Going through the entries below, copy out each line that contains "loses".

=== Data for this task ===

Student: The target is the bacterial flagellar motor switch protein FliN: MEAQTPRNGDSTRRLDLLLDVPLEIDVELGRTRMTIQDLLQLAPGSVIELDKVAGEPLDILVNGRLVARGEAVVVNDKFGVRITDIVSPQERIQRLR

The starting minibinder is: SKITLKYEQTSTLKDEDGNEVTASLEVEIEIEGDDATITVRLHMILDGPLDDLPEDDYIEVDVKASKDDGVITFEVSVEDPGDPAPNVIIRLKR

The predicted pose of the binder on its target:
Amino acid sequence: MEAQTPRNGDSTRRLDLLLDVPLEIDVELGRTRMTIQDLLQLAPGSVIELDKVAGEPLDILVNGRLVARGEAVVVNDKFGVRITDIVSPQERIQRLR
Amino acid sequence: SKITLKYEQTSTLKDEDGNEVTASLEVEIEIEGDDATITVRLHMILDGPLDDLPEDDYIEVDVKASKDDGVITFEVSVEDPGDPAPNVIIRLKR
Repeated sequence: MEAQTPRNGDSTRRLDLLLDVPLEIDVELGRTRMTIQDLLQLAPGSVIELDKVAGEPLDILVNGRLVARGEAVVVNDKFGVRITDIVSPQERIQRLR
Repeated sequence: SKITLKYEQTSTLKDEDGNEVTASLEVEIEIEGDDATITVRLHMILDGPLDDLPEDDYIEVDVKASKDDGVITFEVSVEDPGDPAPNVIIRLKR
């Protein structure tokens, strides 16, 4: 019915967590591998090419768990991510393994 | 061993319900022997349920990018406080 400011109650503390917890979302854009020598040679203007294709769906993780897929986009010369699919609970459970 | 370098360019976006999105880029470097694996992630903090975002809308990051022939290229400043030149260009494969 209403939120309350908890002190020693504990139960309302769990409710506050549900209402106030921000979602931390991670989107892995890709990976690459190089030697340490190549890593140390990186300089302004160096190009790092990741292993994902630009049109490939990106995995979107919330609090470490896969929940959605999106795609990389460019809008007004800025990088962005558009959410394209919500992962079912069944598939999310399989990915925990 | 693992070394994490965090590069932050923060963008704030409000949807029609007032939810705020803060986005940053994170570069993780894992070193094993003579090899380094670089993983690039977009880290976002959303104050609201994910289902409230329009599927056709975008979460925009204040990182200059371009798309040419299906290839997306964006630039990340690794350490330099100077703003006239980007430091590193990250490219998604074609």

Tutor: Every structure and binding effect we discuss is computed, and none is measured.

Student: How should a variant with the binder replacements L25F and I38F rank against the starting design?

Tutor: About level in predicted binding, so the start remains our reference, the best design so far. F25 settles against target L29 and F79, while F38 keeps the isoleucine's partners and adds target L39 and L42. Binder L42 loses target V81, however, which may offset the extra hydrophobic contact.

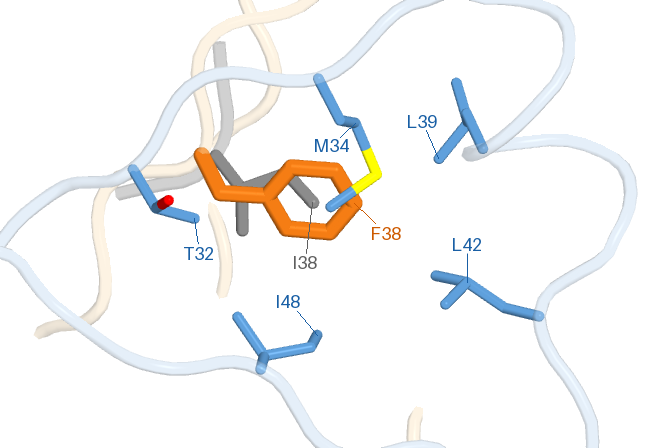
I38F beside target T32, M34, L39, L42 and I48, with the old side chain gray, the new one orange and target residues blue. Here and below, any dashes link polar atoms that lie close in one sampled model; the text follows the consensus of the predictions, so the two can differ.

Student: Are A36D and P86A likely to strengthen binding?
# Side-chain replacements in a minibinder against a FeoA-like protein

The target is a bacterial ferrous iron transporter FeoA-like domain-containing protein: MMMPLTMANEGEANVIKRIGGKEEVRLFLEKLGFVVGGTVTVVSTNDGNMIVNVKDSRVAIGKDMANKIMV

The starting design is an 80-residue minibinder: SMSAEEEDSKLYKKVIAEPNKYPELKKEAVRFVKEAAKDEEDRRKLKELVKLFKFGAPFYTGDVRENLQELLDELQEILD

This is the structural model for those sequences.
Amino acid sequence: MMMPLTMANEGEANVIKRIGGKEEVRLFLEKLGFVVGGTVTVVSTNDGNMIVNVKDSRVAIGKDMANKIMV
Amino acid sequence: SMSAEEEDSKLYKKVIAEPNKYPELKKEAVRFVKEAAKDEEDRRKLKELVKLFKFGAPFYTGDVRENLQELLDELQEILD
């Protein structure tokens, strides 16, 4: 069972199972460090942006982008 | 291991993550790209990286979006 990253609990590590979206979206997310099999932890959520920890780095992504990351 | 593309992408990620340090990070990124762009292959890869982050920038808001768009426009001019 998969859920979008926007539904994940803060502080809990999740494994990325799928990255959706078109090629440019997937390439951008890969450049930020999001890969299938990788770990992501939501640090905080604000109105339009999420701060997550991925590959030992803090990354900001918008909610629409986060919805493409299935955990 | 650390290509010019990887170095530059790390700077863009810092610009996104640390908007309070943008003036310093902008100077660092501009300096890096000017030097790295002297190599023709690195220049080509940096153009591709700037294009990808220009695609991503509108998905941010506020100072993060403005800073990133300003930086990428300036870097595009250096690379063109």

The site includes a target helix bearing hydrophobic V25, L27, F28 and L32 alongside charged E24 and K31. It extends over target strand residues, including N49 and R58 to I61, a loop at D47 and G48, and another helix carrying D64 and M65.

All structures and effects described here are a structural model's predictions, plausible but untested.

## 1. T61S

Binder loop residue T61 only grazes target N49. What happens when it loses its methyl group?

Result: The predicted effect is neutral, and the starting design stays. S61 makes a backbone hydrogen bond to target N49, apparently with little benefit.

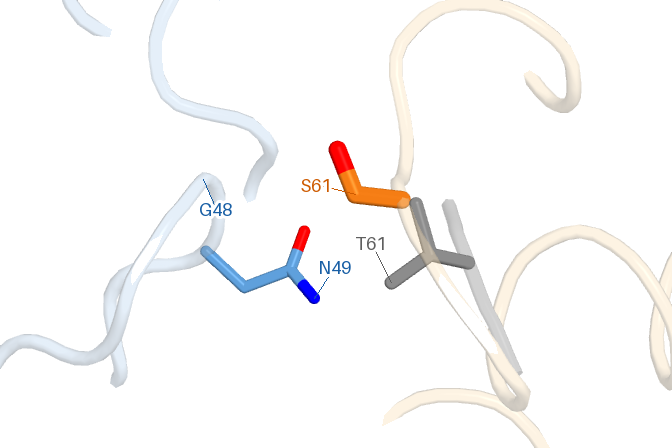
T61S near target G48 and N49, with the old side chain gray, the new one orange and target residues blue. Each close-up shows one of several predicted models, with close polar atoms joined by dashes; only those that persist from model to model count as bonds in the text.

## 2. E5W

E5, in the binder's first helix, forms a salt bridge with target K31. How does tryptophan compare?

===

**Exercise result**:
Tutor: About level in predicted binding, so the start remains our reference, the best design so far. F25 settles against target L29 and F79, while F38 keeps the isoleucine's partners and adds target L39 and L42. Binder L42 loses target V81, however, which may offset the extra hydrophobic contact.
Binder loop residue T61 only grazes target N49. What happens when it loses its methyl group?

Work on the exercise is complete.